= Record set =
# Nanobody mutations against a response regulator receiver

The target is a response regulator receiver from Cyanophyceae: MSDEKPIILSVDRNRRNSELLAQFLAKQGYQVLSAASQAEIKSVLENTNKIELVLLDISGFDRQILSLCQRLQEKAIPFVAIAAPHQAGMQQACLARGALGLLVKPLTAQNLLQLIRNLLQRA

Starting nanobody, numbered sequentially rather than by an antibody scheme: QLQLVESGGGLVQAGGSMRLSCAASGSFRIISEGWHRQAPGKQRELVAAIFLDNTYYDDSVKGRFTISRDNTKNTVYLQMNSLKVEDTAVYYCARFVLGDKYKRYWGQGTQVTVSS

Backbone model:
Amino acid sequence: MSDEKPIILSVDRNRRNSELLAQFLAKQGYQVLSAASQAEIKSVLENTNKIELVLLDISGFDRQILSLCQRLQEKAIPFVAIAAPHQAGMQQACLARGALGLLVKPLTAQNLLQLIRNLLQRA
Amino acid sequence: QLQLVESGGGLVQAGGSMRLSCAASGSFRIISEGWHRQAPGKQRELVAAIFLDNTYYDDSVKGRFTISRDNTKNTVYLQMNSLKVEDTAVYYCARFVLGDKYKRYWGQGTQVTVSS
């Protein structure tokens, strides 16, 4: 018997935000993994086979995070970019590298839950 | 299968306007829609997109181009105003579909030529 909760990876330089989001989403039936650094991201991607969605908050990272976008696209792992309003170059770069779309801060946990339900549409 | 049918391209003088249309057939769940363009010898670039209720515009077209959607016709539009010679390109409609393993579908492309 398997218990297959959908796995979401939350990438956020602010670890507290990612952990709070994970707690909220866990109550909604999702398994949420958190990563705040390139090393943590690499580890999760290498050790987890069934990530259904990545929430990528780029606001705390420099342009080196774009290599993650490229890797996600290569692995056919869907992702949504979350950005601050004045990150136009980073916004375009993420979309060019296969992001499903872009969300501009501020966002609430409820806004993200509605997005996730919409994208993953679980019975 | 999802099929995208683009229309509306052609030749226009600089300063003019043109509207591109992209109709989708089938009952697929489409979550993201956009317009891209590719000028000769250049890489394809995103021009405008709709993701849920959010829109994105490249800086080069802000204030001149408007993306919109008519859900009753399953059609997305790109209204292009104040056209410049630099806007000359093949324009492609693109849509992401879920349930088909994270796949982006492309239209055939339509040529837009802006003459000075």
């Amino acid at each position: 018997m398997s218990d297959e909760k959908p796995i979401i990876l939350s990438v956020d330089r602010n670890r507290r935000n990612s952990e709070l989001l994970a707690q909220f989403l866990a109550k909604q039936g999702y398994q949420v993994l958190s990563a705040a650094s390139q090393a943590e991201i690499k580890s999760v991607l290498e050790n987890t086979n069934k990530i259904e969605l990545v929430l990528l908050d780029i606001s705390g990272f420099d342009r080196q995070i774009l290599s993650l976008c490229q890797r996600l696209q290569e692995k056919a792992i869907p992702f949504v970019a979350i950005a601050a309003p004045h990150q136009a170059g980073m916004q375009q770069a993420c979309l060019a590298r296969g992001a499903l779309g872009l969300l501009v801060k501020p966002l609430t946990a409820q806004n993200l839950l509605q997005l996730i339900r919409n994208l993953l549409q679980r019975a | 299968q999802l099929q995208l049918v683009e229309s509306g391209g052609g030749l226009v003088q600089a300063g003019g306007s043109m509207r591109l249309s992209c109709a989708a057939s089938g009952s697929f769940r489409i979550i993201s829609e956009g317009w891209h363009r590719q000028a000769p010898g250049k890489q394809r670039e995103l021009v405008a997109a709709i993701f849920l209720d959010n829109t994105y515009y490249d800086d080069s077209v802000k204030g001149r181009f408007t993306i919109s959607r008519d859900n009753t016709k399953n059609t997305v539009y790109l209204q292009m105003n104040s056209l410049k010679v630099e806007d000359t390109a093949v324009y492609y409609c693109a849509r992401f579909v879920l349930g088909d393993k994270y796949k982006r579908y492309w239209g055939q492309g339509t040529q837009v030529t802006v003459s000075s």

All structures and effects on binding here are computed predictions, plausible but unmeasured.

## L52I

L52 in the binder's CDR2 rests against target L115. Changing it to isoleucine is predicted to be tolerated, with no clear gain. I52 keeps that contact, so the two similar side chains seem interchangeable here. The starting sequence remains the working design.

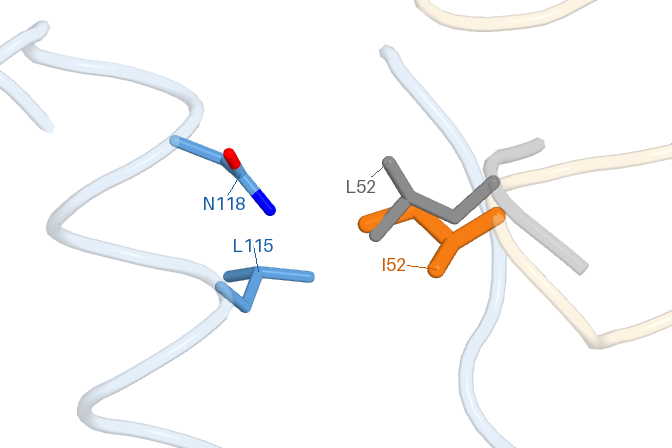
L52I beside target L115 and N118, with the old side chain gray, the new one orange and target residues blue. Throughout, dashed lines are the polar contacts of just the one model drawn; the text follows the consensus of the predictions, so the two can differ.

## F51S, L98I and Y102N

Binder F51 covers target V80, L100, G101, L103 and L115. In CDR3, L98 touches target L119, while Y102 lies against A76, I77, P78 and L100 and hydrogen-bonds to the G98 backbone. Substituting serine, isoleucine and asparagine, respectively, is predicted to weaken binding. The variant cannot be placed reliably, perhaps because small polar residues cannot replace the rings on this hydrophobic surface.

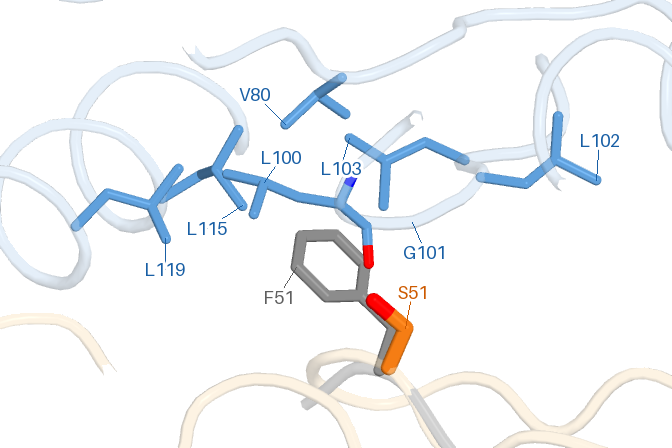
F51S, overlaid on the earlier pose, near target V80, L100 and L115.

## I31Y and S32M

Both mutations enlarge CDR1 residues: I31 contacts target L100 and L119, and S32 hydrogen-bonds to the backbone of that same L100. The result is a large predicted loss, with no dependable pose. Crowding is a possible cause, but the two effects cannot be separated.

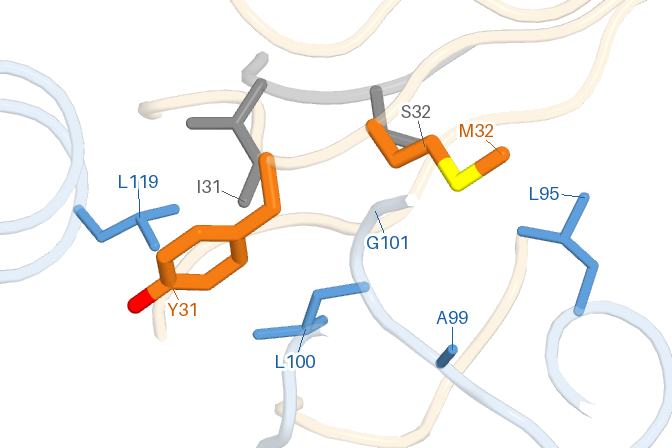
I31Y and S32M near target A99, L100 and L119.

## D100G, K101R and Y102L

* * *

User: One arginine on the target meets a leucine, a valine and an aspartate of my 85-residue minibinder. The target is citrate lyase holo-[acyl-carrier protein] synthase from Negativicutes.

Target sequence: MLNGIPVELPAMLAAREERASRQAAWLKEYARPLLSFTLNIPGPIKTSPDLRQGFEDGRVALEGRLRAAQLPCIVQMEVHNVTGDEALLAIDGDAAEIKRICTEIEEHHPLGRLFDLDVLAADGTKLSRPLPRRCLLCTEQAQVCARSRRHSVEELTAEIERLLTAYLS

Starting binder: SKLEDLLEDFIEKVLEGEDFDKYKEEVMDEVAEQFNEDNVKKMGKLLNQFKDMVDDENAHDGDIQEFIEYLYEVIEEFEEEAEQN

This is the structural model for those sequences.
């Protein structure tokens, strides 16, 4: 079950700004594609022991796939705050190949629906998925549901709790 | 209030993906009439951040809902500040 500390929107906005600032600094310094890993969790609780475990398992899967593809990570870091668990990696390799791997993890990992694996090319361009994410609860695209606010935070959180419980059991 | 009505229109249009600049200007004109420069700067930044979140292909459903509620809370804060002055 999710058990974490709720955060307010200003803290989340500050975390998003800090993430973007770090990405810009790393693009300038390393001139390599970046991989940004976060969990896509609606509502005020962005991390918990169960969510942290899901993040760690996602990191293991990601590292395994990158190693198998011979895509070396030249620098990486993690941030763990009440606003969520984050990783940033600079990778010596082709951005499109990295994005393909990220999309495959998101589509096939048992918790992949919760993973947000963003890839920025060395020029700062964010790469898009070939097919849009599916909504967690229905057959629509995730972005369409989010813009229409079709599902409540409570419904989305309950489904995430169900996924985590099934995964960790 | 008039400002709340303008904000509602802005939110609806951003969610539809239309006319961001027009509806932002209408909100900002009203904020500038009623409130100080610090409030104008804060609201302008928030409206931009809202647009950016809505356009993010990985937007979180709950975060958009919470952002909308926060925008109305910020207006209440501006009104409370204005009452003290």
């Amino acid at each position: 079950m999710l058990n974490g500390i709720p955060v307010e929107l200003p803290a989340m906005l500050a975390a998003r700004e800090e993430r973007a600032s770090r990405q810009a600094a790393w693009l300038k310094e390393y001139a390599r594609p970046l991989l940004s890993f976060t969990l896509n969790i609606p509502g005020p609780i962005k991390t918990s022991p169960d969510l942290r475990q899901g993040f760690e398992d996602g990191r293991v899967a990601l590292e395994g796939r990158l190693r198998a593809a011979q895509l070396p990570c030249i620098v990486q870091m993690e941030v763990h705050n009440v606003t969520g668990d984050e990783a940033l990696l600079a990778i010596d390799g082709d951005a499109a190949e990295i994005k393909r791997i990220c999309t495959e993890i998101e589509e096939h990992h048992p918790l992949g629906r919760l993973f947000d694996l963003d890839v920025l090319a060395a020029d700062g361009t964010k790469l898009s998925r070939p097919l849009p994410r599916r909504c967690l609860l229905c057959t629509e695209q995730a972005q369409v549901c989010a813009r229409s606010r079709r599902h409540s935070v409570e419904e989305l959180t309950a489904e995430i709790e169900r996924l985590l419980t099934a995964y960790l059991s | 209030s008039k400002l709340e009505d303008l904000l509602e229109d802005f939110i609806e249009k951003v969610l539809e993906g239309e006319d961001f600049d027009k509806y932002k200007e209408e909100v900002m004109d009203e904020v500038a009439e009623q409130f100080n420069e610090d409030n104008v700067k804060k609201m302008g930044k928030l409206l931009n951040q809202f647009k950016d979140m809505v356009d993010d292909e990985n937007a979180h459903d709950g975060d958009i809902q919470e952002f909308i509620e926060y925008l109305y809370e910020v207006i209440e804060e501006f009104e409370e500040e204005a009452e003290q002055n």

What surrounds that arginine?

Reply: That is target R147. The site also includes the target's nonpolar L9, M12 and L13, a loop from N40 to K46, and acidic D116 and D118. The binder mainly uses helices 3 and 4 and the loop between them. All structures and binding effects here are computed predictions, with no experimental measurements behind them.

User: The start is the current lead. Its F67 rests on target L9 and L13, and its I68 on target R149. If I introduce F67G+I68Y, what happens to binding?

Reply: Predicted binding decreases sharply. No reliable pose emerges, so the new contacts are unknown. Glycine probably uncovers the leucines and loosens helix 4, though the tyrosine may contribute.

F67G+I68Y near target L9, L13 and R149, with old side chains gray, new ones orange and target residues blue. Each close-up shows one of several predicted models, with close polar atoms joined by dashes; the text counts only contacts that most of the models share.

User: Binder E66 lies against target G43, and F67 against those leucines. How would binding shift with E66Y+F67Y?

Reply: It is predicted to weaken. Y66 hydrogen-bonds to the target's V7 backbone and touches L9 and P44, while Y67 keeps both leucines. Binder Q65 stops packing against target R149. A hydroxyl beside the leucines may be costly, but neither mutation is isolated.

= Exercise instructions =
Where does the word "receiver" appear in the listing? List each line that holds it.

= Finished exercise =
# Nanobody mutations against a response regulator receiver
The target is a response regulator receiver from Cyanophyceae: MSDEKPIILSVDRNRRNSELLAQFLAKQGYQVLSAASQAEIKSVLENTNKIELVLLDISGFDRQILSLCQRLQEKAIPFVAIAAPHQAGMQQACLARGALGLLVKPLTAQNLLQLIRNLLQRA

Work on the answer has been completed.